When I was pregnant with my child, I remember reading that the medical profession had taken a very natural process, and made it more complicated by expecting us to lie on our backs to give birth. Now I’m reading that technology has altered the way we, um… well, you know and that the invention of the toilet changed our natural “elimination position” from squatting to sitting, and that’s just a very bad thing.

Check out Squatty Potty, meant to slide under, and to both sides of your existing toilet seat, this little stool-type gadget allows you to assume a more, shall we say, natural position, when using the toilet. So if you suffer from any potty problems, like constipation, hemorrhoids, colon, or even urinary issues and pelvic floor concerns, the Squatty Potty may be for you.

There seems to be some compelling evidence that the “western toilet” has given way to a whole myriad of toileting issues, and that the Squatty Potty can more properly align you and provide you with a much more comfortable, quick and complete elimination experience that you need Β in order to maintain a happy healthy body.
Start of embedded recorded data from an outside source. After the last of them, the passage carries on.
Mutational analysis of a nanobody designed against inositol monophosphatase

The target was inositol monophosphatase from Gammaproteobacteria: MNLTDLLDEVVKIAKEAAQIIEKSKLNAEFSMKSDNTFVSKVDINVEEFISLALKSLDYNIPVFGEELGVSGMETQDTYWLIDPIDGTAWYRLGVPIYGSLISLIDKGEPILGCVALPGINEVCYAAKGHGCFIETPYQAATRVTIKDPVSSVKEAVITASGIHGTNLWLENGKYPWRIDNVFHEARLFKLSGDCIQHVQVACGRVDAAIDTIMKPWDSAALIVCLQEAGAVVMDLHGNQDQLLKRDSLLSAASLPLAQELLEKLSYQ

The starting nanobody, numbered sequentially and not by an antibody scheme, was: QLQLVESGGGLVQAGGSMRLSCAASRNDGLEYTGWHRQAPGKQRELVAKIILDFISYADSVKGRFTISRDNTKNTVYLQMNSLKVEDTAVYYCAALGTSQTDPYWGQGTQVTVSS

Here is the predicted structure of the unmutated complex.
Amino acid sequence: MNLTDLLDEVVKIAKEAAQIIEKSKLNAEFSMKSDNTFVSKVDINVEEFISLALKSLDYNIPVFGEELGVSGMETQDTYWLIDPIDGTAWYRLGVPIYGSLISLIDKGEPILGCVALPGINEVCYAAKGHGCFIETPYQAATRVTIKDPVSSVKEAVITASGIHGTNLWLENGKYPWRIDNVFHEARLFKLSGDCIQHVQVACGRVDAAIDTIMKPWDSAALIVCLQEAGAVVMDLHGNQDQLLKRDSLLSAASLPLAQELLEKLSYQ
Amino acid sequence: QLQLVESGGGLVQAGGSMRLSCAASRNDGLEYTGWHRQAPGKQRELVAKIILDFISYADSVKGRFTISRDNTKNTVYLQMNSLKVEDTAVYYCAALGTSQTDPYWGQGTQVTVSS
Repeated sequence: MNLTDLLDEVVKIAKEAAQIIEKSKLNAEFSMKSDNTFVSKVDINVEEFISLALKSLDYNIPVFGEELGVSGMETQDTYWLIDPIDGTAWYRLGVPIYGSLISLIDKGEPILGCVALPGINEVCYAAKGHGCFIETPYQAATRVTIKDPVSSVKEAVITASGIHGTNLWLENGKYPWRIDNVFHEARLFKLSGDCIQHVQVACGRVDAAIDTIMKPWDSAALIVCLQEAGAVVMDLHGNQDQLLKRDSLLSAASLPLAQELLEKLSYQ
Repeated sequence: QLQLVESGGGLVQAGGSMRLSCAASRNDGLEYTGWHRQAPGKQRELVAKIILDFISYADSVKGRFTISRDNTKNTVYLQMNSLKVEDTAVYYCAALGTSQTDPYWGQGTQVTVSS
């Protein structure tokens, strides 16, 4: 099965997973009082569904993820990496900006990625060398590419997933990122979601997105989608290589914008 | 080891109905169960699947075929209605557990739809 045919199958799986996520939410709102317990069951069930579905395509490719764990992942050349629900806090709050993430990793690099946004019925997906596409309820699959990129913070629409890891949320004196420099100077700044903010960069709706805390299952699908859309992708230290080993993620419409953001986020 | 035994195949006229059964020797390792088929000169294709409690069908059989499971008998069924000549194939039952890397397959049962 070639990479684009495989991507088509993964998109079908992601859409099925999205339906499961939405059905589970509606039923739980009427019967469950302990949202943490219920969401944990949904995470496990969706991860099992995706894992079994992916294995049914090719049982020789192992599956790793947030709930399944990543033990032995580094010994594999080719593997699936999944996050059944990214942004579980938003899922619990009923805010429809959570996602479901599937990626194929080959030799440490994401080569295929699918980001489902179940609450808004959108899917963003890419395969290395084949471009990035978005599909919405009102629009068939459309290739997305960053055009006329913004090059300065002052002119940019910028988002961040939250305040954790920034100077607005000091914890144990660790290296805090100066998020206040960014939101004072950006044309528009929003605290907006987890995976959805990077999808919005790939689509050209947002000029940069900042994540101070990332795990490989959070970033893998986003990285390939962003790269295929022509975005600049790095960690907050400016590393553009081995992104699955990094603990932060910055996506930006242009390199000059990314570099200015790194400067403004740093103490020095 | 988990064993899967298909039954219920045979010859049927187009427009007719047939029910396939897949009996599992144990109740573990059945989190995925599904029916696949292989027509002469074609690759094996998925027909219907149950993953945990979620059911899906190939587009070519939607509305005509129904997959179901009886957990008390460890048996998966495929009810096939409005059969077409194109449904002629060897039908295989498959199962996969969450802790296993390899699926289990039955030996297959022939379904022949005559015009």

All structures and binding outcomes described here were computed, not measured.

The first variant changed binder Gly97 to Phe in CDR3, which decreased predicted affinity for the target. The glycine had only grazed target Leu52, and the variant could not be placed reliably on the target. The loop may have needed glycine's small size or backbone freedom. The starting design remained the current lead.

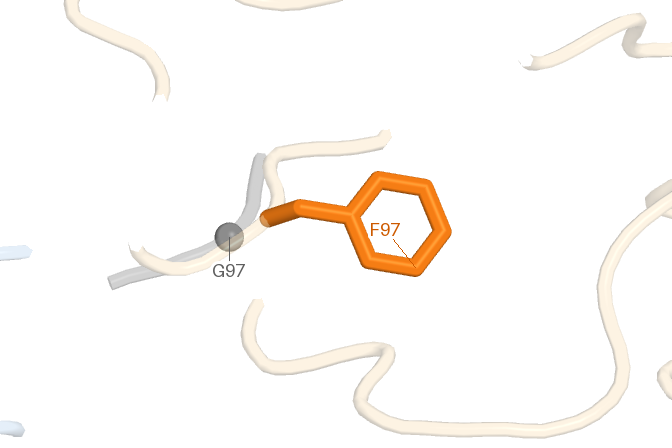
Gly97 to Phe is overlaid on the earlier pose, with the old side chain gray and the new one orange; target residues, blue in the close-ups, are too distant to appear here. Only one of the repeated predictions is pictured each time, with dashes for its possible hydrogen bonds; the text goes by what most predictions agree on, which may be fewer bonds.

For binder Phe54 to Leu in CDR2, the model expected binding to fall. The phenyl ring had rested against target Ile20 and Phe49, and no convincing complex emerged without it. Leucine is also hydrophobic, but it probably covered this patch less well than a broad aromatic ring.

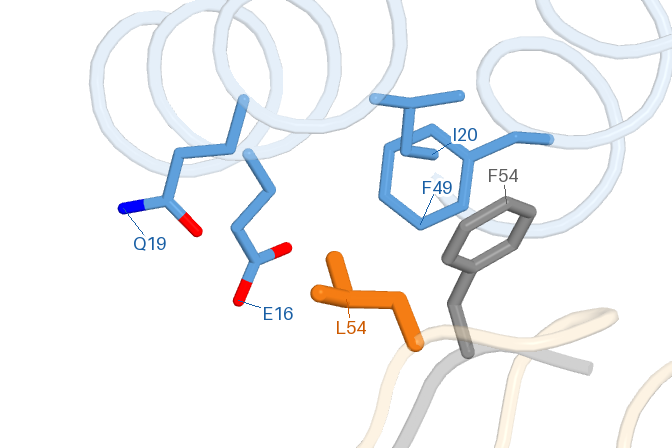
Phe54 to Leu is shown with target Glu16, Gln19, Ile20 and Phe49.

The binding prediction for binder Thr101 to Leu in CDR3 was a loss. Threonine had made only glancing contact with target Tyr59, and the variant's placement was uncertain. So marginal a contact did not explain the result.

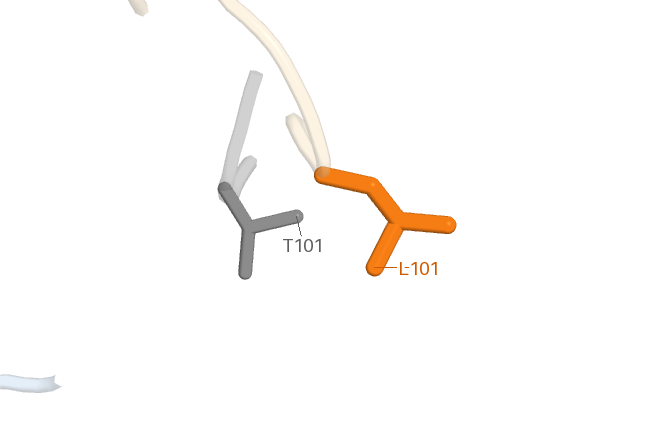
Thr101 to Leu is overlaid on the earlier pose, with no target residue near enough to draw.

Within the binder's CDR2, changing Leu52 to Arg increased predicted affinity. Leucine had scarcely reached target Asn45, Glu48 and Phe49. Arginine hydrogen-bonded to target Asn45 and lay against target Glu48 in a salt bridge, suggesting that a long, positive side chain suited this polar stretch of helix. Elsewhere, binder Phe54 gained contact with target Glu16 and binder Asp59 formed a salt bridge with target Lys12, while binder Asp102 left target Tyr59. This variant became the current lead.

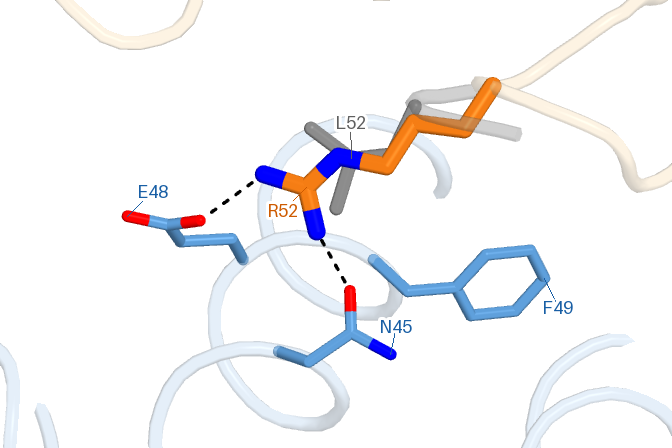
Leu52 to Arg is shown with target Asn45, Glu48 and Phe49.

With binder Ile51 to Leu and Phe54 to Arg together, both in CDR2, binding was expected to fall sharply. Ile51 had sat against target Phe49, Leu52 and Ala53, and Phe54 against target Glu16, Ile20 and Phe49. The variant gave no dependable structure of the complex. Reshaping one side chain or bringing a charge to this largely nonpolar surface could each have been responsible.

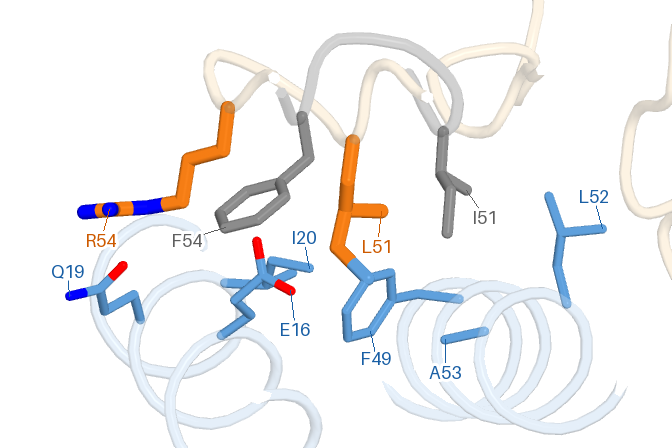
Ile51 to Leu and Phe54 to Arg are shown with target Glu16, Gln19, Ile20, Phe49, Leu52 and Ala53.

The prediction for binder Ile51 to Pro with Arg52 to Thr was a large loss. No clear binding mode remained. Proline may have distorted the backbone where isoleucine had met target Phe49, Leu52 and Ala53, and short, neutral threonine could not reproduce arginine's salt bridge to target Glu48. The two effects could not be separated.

So do I believe that our modern ways of doing natural things have become so contrived that they are hurting, rather than helping us? Probably. So will I try Squatty Potty? I’d like to say I don’t think so, if only to save you from the ensuing visual, but the truth is I don’t know. Will you? Squatty Potty is available from amazon.com for just under 35 bucks for the basic white model. They do come in different colors, including one constructed from bamboo. I’m just wondering what to do with all my magazines…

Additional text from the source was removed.